Studies report that both resistance exercise such as weights and aerobic exercise such as walking are particularly effective for targeting the primary symptoms of GAD, which are irritability, anxiety, and low energy levels. To top it off, the positive effects of exercise are felt relatively quickly.
3. Emotion work
Emotion work is about learning to better manage your emotions and feelings. As challenging as it might be, most women could benefit from unlearning old, habitual patterns of dealing with stress. Coping strategies that worked in the past by helping us to avoid unpleasant thoughts and feelings are often no longer useful.
It’s often the case that women need to learn new mental skills to get out of being trapped by anxiety, says Marcelle Pick. Self-help literature, support groups, or professional psychological help are all good places to start for those who don’t know how to tackle emotion work.
4. Relaxation techniques
Yoga, meditation, tai chi, hypnotherapy and a host of mind-body therapies are available to help us release stress and deal better with everyday anxiety. Regular deep-breathing exercises, massage, and listening to soothing music daily are especially effective for minimising GAD.
Yoga has been found to be so effective at reducing anxiety that it is being integrated into stress-reducing programmes designed for survivors of natural disasters. Most of these mind-body techniques can be done at home when it’s convenient.
Assuming the modern world is not going to get any easier for women in the near future, it is important that we equip ourselves with some effective tools to help us guard against excessive worry. At the same time, we need to be patient with ourselves when trying out these new techniques.

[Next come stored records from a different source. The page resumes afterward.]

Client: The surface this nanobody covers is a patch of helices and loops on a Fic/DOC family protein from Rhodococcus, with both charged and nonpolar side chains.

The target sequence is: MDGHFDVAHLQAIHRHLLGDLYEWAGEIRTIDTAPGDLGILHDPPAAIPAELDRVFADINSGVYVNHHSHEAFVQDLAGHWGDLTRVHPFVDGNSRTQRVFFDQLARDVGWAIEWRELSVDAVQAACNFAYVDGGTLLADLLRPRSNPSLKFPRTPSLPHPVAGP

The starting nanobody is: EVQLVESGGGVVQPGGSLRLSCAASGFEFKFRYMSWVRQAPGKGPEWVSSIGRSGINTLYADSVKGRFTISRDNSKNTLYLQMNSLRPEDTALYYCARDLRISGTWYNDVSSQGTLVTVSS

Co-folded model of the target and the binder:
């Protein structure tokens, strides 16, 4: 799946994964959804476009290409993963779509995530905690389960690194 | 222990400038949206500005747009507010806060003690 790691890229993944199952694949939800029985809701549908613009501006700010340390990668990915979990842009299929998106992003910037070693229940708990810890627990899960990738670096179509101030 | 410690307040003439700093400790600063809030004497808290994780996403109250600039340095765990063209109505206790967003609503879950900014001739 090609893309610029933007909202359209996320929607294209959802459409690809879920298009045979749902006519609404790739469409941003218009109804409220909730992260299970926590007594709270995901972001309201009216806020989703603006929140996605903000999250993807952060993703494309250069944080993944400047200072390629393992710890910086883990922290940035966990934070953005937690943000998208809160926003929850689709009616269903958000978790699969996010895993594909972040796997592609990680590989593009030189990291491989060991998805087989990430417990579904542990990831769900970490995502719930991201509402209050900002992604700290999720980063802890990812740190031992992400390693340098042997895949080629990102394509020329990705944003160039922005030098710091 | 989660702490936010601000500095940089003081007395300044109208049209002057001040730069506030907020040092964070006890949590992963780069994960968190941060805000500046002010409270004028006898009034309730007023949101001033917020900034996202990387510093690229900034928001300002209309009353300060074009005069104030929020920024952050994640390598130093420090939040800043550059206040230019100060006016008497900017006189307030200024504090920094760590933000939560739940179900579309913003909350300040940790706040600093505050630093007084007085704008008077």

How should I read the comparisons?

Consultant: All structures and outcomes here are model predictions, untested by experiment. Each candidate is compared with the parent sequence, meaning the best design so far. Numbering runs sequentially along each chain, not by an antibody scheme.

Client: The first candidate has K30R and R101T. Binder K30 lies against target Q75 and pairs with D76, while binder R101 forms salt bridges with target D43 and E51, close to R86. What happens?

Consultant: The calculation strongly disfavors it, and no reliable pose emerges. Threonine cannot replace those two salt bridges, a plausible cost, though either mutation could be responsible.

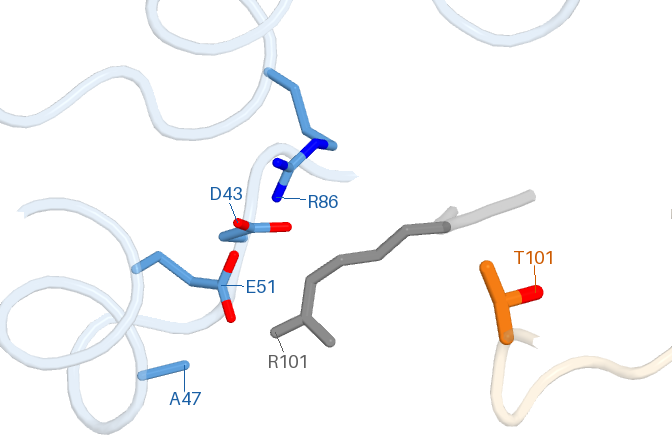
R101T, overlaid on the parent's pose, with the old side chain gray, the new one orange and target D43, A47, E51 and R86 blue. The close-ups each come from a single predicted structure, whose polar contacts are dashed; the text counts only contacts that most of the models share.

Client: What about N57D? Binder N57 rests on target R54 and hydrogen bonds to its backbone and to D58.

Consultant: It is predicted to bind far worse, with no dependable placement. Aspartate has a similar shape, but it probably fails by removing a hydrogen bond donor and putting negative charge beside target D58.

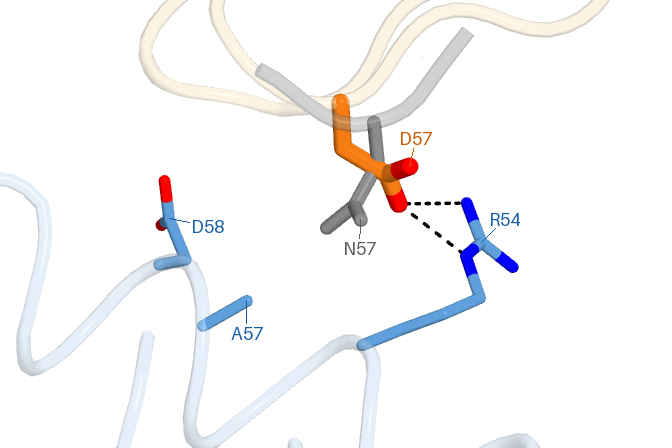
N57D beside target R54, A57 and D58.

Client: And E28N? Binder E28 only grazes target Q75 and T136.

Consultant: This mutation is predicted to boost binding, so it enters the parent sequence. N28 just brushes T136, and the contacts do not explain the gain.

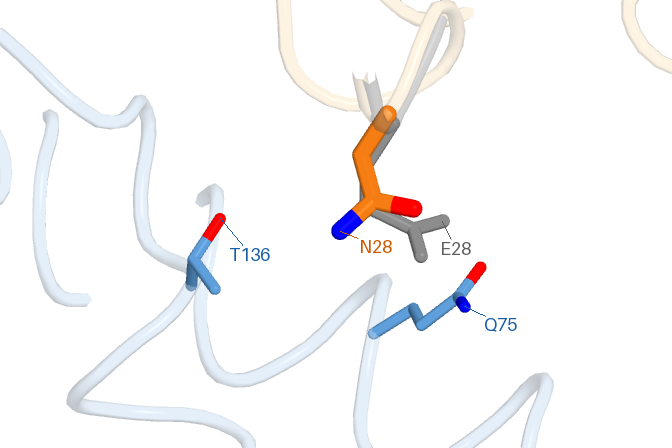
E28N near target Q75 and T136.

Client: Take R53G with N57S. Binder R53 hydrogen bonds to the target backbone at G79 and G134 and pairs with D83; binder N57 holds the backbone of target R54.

Mindful living and mind-body therapies such as yoga and meditation take practice and you need to give yourself the time and space to gradually integrate them into your life. It is not uncommon for women to use anxiety-reducing skills to further beat themselves up over difficulties in adopting these skills.
The last thing we want is for these skills to produce more anxiety, so be kind to yourself, give yourself time, and remind yourself of this mantra by Dr Susan Jeffers, best-selling author of Feel the Fear and Do it Anyway: “One step at a time is enough for me.”